Secret Barista Man


Name: New York Training Lab
Location: 594 Broadway, Suite 909A, New York, NY

Roaster: Intelligentsia Coffee and Tea

It seemed obvious enough how to find the Intelligentsia New York Training Lab as I entered 594 Broadway, a nondescript, but otherwise obvious building in the lower portion of Manhattan. “Suite 909A” was posted on the directory in the lobby and opposite the elevator door as I exited on the 9th floor. But that slow, flickery, claustrophobia-inducing “elevator” ride had me reconsidering the trip. Once out, the nine turns down a windowless hallway of what must have been a former tenement building had me feeling more like Don Adams on his way to the epicenter of CONTROL, than a coffee guy in search of a training facility.

Before getting nearly lost, I had looked forward to this class more than most. I’d seen photos of Intelligentsia’s New York lab elsewhere on the web and was excited to see the design of this space in person. I was also interested in what I could learn from the training facility staff of one of the most reputable roasters in the country. The fact that this course costs $200 also had me something more than curious about what improvements to my skills it could impart.


The red wings at the end of that winding hallway were a welcome sight. So was the crisp, white interior of the training room, whose coolness ever so slightly helped to offset the stifling June heat and humidity. The lab, itself, is a tiny space. It’s just two rooms if you count the three quarter wall divider. Up front is the kitchen and wonderful array of training equipment. The back half serves as an office and cupping room, which centers around the beautifully designed, albeit semi-wobbly and hard-on-the-knees cupping table.

My instructor for the day was Daniel Humphries, who I’ve communicated with in the past. It was nice to finally meet this organizer of the New York Coffee Society and learn some of his espresso tips and tricks. As I stepped in the door, he offered me a cup of Kenya coffee brewed via Chemex, which I enjoyed quite a bit, even though a morning of espresso tasting doesn’t usually require a caffeine warm-up.


Intelligentsia’s espresso training, couldn’t have been more different from the tasting course at Barefoot Coffee. This training was on brewing techniques, and more specifically on espresso, one of the hardest brewing methods to master. The Barefoot course, on the other hand, was purely about tasting. I was the only participant in this course (although the espresso classes sometimes have a few attendees) whereas the Barefoot class was crowded. And, Intelligentsia is a much larger and more professional type of coffee company with a different approach coffee (both have high standards, but they embody different business models and aesthetic choices).

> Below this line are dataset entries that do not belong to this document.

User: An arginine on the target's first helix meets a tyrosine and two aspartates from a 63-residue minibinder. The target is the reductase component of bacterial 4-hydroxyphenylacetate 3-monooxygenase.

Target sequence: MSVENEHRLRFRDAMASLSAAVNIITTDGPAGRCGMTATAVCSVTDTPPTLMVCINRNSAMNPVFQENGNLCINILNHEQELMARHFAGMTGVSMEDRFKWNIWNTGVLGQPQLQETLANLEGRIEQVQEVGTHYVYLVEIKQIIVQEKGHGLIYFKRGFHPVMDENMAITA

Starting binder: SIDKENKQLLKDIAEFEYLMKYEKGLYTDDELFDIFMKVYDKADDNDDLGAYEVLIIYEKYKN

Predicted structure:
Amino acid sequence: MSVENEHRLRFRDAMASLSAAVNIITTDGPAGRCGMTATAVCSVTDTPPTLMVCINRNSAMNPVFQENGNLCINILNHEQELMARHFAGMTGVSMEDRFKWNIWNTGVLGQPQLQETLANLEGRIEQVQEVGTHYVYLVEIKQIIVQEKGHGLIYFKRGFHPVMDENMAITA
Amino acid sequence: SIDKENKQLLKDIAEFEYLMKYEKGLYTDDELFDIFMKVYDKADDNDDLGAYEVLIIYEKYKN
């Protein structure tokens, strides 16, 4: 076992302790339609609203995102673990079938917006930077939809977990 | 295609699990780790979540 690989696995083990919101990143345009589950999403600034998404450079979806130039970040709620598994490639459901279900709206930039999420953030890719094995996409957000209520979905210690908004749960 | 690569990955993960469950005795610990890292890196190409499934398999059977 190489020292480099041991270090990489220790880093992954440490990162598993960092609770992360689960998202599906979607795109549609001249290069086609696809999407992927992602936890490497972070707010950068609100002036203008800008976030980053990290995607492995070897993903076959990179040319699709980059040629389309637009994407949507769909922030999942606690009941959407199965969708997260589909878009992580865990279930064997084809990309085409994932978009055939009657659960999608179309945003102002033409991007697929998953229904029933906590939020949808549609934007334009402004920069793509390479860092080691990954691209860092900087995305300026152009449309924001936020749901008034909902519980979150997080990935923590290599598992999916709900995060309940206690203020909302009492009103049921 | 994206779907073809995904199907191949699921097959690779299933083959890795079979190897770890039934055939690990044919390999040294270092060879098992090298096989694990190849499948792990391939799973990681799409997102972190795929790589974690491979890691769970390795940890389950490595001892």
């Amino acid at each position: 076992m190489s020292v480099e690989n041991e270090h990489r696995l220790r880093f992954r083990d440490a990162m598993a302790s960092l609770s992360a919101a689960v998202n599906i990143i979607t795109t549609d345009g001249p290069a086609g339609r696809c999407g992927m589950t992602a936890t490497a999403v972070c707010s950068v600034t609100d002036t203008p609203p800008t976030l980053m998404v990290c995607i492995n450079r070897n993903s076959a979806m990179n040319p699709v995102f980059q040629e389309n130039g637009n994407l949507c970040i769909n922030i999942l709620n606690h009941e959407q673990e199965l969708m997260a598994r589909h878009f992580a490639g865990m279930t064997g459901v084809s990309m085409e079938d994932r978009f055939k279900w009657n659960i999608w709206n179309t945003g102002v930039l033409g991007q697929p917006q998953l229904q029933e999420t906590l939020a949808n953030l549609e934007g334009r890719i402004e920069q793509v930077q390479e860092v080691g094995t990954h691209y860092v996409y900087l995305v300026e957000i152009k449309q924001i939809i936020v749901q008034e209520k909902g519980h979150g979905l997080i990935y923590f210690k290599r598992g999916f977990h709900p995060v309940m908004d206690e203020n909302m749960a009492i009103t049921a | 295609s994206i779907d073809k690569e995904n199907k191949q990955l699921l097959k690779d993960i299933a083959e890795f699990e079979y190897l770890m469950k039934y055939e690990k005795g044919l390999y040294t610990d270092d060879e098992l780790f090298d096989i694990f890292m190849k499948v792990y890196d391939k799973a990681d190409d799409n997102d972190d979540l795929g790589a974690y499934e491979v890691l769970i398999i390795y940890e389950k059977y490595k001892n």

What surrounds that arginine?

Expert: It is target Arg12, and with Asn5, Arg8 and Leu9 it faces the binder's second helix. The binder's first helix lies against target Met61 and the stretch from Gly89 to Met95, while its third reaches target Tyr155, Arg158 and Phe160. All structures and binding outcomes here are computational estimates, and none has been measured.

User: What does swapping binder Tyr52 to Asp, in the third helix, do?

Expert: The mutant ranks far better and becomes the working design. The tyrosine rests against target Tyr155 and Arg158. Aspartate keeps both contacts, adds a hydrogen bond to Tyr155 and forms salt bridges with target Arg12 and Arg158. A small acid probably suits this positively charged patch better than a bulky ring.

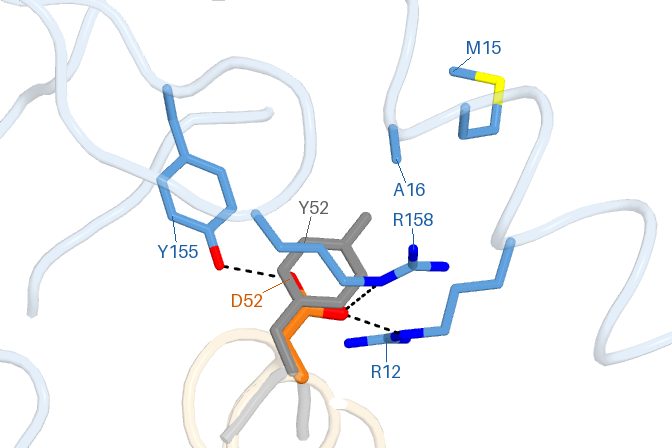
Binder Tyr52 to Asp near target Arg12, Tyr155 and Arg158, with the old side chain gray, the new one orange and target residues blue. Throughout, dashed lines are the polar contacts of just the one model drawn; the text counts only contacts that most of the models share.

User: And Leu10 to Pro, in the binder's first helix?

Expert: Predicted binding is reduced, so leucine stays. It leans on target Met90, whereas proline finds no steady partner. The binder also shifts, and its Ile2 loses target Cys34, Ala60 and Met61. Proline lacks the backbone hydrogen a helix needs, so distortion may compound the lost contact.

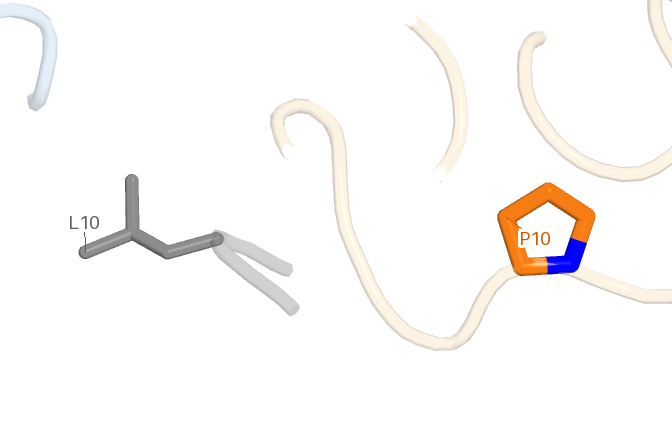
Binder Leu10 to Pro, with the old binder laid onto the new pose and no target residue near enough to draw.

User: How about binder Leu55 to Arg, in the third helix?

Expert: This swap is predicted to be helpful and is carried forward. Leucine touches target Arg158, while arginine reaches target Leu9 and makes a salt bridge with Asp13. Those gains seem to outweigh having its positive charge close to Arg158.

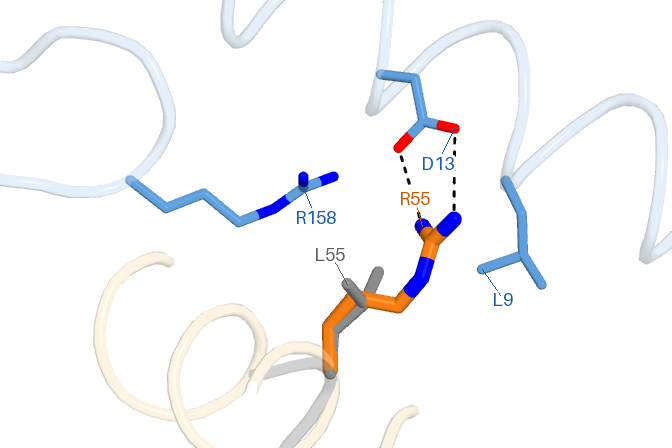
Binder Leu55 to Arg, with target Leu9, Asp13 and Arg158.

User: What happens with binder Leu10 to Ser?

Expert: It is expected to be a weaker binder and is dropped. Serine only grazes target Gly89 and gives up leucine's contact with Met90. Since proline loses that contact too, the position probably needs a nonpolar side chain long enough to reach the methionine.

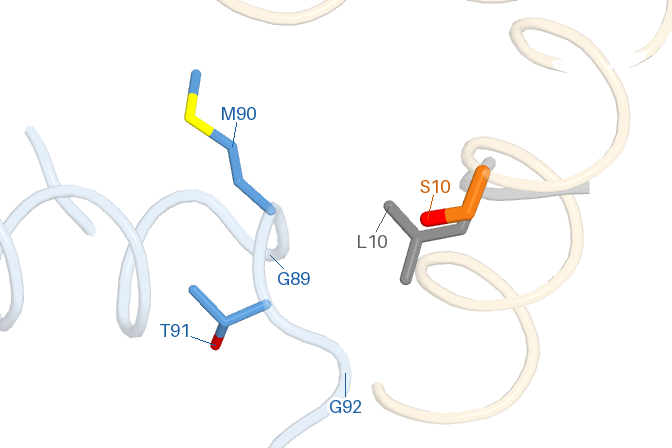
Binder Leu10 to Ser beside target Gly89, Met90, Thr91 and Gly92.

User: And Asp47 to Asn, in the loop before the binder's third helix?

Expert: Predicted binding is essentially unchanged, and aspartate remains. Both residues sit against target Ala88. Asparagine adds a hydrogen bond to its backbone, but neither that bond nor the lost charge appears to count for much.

The course itself was largely hands-on although it involved a lot of Daniel and I simply discussing all things coffee. Daniel started with an overview of espresso and then moved into a demo of what works and what doesn’t with espresso. He pulled me some over- and under-extracted shots to help me bookend my tasting of bad espressos and filled shot glasses at different segments of a shot’s 30 second pull so that I could taste how the flavors of espresso change over that interval. After a quick equipment tutorial. I was ready to begin.


I have to say that pulling repeated shots on a La Marzocco GB/5 was quite a treat. It’s hard for a home barista like me to get time on professional equipment and doing so was a great way to measure my skill against what I usually judge from a shop. Furthermore, I got to work with two different Black Cat formulas since the recipe had changed right before my class began and some of the older beans were still left. I think the biggest thing I gained from my repeated pulls with constant feedback was a better “feel” for the process from grinding to extracting, gaining more confidence in my intuition and in the margins for error. Ultimately, I feel I learned to rely less on instrumentation and more on visual and tactile cues.

I also spent considerable time on milk steaming and latte art, which I almost never do at home and for which my theoretical knowledge far outshines my practical skill. Again, the equipment was a treat; steaming on a GB/5 takes a tiny fraction of the time that it does on my stove top steamer at home. While I don’t steam much, I now feel confident that I can. I won’t be winning any contests with my latte art that more closely resembles road kill than rosettas, but it’s nice to think that I can create a quality cappuccino in a pinch.


I guess the $200 question is whether I’d recommend this course for the price. To that question, I’d say that it probably depends on your skill level. While I’m glad I took this course, I tend to think that any improvements to my espresso-making skills were fairly incremental and somewhat minor (of course, I leave it to my instructor to fully put me in my place here). Knowing what I know now, I may have opted instead for a milk steaming course, which is where I made my biggest strides. For a more novice home barista, however, this course would no doubt be huge boon to your armchair profession increasing your skills and knowledge exponentially. I think Intelligentsia might do better by developing a beginner and an intermediate course to give customers a more customized experience. But all in all, I’m happy that I took this course and I’ve got the coffee-stained hands to prove it. And at least for $200, I got some coffee to take home and Daniel did the dishes.